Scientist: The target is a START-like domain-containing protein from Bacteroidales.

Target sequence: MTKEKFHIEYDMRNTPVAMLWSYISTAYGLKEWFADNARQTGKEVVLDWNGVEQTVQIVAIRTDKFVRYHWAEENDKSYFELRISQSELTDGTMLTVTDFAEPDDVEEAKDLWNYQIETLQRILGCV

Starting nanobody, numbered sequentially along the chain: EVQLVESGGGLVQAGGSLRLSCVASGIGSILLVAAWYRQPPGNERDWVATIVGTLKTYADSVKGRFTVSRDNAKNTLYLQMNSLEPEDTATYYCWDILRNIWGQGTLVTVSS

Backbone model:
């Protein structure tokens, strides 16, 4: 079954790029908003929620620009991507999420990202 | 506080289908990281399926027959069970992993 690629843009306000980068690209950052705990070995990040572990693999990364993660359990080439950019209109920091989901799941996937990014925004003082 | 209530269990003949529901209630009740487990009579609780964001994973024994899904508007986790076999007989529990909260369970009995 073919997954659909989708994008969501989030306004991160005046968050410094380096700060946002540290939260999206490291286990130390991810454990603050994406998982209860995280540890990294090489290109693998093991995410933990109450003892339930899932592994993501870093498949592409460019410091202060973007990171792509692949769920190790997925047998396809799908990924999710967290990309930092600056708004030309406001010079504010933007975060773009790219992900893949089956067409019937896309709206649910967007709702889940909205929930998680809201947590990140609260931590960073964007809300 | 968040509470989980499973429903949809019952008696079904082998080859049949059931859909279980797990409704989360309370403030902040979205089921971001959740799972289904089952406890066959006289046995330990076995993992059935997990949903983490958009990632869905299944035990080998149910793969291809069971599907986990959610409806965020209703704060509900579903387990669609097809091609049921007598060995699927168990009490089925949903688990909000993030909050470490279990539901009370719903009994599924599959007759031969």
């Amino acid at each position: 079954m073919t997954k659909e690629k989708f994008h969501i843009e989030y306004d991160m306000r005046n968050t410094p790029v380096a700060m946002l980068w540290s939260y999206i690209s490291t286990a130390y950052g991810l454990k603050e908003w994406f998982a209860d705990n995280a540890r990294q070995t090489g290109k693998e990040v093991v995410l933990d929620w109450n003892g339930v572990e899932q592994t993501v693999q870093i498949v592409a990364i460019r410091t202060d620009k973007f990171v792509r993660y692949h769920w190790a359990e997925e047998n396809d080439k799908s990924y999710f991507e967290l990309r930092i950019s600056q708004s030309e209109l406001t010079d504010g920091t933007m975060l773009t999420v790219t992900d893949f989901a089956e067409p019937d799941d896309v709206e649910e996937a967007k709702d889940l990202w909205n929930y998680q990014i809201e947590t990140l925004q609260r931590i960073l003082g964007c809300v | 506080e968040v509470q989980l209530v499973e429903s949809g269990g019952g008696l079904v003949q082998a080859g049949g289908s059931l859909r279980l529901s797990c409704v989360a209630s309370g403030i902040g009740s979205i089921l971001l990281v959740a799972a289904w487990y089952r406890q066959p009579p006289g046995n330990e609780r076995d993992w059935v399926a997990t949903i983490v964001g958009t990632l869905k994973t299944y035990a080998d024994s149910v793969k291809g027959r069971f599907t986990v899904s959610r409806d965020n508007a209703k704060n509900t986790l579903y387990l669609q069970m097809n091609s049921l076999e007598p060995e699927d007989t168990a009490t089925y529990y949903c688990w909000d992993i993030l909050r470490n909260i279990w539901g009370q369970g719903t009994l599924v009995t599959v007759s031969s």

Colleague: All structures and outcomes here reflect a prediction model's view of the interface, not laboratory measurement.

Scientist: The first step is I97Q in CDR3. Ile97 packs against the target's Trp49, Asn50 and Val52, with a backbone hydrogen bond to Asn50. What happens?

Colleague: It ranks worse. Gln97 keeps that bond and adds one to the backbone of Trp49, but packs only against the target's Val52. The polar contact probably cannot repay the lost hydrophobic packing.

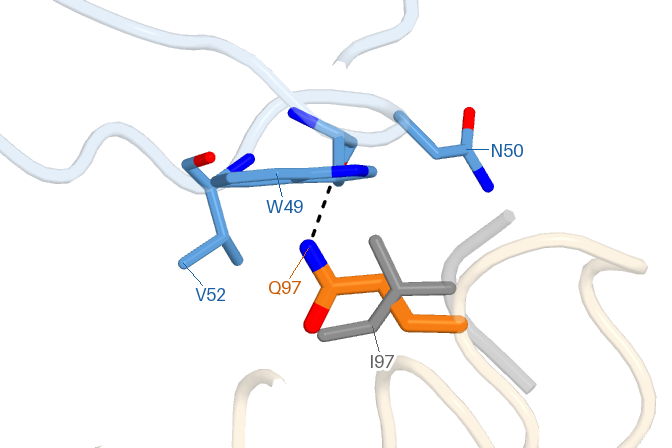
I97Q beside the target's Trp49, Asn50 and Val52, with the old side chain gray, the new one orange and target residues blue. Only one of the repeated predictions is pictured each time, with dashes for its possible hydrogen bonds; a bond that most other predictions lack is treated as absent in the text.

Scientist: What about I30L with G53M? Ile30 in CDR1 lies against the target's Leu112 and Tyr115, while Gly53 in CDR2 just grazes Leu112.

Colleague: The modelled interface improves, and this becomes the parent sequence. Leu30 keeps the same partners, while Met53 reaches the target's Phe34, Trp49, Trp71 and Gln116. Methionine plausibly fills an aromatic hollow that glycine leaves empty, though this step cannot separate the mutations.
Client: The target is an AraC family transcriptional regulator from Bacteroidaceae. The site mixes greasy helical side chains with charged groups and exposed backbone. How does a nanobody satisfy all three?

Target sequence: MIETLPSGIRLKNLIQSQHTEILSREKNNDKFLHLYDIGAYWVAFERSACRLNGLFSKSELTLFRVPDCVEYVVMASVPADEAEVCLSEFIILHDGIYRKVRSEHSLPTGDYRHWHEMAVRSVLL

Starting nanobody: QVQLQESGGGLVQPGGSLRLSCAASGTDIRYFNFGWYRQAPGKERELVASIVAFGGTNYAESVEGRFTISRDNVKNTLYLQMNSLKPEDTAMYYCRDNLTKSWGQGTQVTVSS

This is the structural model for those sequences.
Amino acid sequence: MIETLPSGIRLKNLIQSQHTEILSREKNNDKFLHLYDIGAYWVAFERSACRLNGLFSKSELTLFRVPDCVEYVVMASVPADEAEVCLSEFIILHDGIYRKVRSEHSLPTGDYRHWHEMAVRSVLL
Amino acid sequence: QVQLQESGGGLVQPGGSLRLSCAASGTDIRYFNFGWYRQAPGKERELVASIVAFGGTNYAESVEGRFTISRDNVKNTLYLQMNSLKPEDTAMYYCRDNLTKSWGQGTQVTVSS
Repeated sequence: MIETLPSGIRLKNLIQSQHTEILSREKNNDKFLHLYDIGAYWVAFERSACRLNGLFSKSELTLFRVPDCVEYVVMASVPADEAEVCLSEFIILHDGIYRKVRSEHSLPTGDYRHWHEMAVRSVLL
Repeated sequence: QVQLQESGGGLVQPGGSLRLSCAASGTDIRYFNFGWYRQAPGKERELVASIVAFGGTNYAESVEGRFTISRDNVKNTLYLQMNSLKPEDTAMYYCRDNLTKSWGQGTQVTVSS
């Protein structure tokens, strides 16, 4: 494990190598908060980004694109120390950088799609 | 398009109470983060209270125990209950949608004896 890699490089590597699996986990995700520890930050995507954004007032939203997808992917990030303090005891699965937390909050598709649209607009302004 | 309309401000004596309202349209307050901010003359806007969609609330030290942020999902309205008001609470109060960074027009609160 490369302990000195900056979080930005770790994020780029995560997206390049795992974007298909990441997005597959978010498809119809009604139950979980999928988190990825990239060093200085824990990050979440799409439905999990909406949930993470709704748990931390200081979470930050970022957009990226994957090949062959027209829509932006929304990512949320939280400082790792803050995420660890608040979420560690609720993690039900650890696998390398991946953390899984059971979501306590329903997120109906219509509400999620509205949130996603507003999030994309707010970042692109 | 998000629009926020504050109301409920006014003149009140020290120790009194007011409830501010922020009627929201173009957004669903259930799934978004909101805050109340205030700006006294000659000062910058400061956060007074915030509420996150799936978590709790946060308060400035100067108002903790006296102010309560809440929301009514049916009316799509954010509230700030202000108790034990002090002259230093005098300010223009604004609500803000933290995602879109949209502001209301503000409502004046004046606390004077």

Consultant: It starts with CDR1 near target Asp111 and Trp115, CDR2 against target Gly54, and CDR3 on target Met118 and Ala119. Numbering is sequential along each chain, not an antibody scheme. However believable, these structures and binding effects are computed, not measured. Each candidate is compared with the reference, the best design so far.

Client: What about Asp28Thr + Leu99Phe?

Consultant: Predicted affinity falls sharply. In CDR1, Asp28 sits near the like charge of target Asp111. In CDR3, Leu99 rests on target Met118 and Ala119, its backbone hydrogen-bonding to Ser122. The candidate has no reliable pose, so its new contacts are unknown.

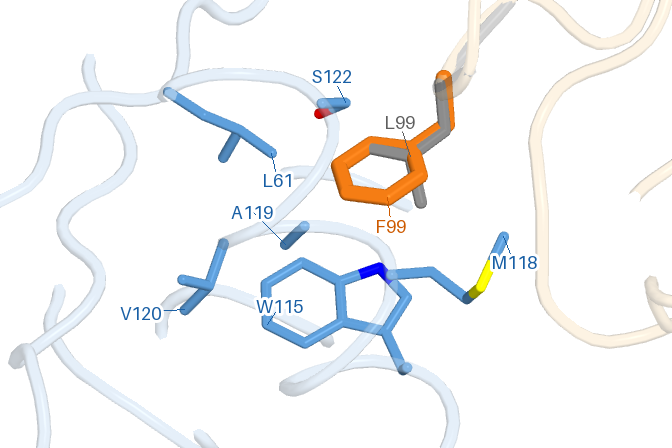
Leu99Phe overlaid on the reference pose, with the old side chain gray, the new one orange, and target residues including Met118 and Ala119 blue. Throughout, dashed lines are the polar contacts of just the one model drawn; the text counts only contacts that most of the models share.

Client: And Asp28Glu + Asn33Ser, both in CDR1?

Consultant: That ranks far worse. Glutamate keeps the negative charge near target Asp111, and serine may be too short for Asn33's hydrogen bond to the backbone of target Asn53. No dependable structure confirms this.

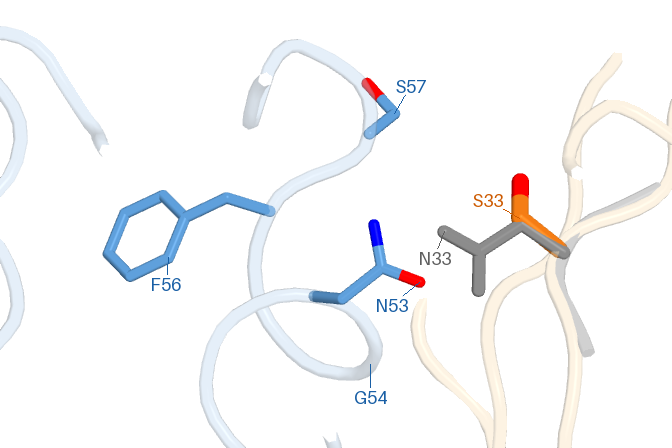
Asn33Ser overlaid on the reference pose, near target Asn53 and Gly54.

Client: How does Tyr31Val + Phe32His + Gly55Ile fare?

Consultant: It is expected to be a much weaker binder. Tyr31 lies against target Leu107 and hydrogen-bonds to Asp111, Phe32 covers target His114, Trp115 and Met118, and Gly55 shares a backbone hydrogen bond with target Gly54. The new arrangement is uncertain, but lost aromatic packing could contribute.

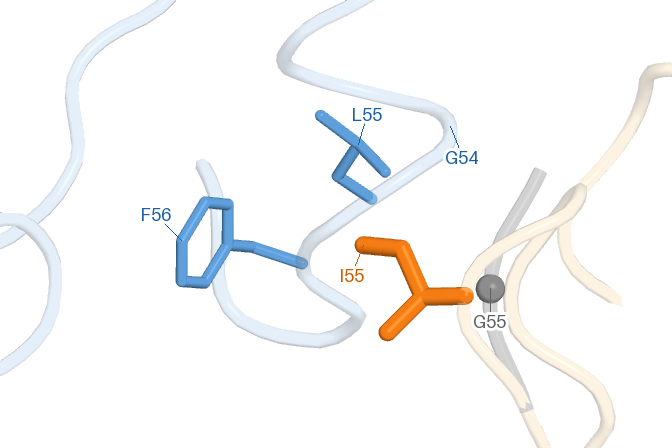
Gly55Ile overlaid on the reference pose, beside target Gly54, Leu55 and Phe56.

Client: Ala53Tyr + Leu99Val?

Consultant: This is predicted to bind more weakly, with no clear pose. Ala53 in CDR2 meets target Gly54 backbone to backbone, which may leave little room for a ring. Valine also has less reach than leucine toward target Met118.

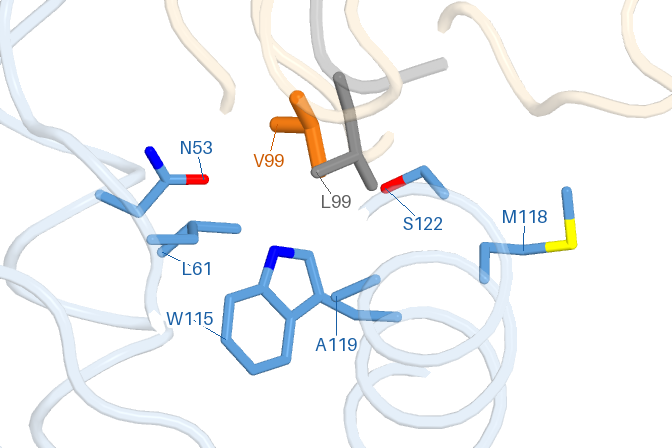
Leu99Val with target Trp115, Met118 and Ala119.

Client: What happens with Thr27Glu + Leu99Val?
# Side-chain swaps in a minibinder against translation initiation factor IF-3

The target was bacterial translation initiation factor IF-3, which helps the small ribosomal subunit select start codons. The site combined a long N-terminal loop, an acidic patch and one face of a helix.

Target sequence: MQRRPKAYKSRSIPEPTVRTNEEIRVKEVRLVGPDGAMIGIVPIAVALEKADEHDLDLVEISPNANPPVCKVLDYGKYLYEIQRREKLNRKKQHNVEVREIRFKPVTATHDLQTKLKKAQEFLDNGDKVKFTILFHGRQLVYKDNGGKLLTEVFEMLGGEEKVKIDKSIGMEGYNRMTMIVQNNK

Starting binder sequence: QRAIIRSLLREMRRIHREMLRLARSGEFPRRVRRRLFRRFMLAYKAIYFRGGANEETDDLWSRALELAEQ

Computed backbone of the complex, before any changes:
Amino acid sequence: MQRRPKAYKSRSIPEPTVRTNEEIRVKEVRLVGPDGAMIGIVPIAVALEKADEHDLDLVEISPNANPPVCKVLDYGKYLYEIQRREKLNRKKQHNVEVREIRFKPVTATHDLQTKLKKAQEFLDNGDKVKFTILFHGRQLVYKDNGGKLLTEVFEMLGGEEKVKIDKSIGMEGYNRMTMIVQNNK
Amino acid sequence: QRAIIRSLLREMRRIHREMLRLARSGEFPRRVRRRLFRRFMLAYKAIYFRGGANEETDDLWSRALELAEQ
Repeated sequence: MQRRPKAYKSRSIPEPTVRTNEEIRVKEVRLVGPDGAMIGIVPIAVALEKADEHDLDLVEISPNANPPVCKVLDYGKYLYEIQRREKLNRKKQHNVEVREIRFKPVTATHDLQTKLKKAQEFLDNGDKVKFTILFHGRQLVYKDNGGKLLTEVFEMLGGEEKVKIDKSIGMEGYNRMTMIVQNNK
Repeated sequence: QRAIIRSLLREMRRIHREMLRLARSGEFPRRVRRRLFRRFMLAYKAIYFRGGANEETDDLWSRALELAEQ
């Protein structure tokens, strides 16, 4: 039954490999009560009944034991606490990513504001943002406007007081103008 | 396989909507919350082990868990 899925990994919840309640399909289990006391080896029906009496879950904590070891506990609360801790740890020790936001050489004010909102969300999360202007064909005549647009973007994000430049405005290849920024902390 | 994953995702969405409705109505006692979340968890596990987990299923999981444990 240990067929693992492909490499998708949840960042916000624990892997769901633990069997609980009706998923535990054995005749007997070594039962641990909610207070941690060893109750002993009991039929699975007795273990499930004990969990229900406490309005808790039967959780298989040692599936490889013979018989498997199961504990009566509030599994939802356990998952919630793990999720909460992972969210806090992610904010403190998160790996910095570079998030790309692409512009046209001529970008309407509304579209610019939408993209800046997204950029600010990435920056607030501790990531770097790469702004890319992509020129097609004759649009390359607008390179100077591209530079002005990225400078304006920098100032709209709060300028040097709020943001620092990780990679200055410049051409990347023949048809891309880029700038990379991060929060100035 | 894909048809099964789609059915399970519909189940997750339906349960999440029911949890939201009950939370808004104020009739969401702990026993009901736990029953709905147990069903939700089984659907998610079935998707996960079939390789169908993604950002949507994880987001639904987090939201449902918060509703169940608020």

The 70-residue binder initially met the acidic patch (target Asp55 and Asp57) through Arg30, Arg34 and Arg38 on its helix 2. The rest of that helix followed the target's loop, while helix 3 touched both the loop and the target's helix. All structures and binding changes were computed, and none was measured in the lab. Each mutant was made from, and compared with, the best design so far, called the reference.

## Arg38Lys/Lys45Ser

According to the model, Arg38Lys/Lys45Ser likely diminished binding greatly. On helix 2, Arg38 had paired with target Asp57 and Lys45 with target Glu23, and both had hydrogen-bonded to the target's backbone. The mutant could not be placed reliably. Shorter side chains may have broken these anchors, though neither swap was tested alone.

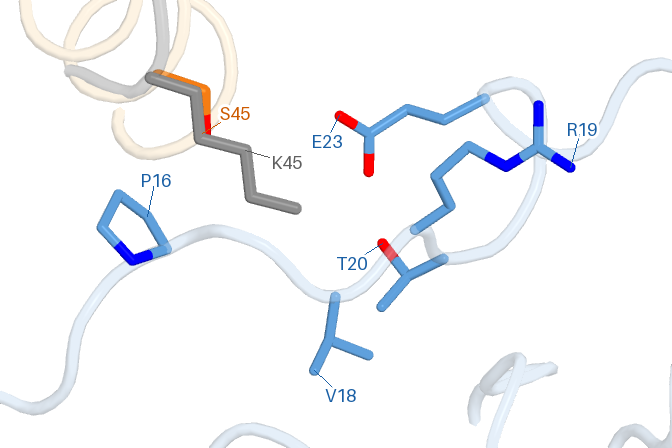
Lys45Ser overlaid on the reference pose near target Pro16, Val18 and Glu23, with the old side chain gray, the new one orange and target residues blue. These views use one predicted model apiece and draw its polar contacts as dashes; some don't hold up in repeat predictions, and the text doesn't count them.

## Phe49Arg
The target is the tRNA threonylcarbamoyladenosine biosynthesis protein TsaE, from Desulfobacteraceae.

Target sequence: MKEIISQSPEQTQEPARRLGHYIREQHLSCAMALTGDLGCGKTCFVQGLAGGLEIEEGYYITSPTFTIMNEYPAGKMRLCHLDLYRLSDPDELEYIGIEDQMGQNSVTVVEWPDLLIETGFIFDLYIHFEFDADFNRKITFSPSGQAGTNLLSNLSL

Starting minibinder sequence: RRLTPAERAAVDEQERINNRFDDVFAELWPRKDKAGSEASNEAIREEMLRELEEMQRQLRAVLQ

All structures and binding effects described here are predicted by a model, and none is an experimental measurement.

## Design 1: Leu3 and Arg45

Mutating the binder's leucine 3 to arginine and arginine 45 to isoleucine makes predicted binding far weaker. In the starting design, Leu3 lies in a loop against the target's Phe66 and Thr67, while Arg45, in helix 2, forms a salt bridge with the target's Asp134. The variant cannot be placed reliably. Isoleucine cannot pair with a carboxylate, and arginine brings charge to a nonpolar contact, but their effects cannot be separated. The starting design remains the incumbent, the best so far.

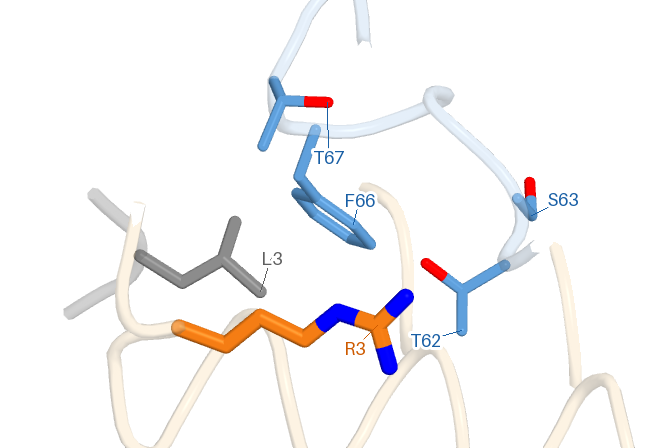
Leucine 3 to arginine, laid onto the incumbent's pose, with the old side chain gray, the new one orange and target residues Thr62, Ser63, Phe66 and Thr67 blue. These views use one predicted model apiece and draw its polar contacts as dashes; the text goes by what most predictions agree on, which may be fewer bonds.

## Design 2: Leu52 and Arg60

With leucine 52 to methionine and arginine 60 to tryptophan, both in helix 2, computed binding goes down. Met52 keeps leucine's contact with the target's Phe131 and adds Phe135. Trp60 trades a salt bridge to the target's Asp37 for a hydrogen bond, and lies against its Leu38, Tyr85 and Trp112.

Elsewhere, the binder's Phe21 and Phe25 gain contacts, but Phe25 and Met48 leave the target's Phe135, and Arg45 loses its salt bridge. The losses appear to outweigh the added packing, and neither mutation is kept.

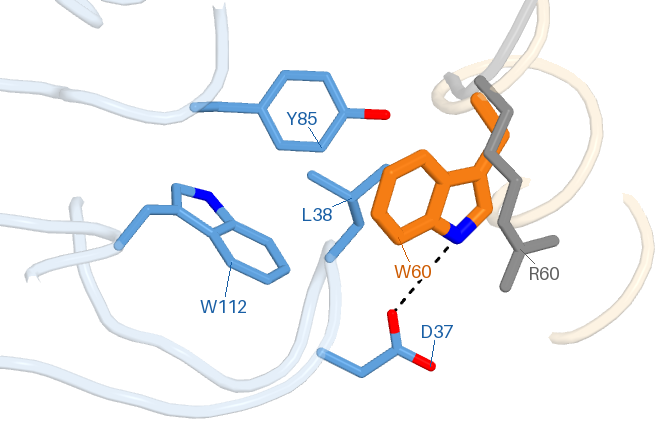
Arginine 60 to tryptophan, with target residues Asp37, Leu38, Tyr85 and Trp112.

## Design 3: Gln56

----------

» **TASK PROMPT**
In the entries above, please find the line with "The 70-residue binder" and the line with "According to the", then write out exactly those two lines and every line between them, and nothing more.

» **ANSWER TO THIS EXERCISE**
The 70-residue binder initially met the acidic patch (target Asp55 and Asp57) through Arg30, Arg34 and Arg38 on its helix 2. The rest of that helix followed the target's loop, while helix 3 touched both the loop and the target's helix. All structures and binding changes were computed, and none was measured in the lab. Each mutant was made from, and compared with, the best design so far, called the reference.

## Arg38Lys/Lys45Ser

According to the model, Arg38Lys/Lys45Ser likely diminished binding greatly. On helix 2, Arg38 had paired with target Asp57 and Lys45 with target Glu23, and both had hydrogen-bonded to the target's backbone. The mutant could not be placed reliably. Shorter side chains may have broken these anchors, though neither swap was tested alone.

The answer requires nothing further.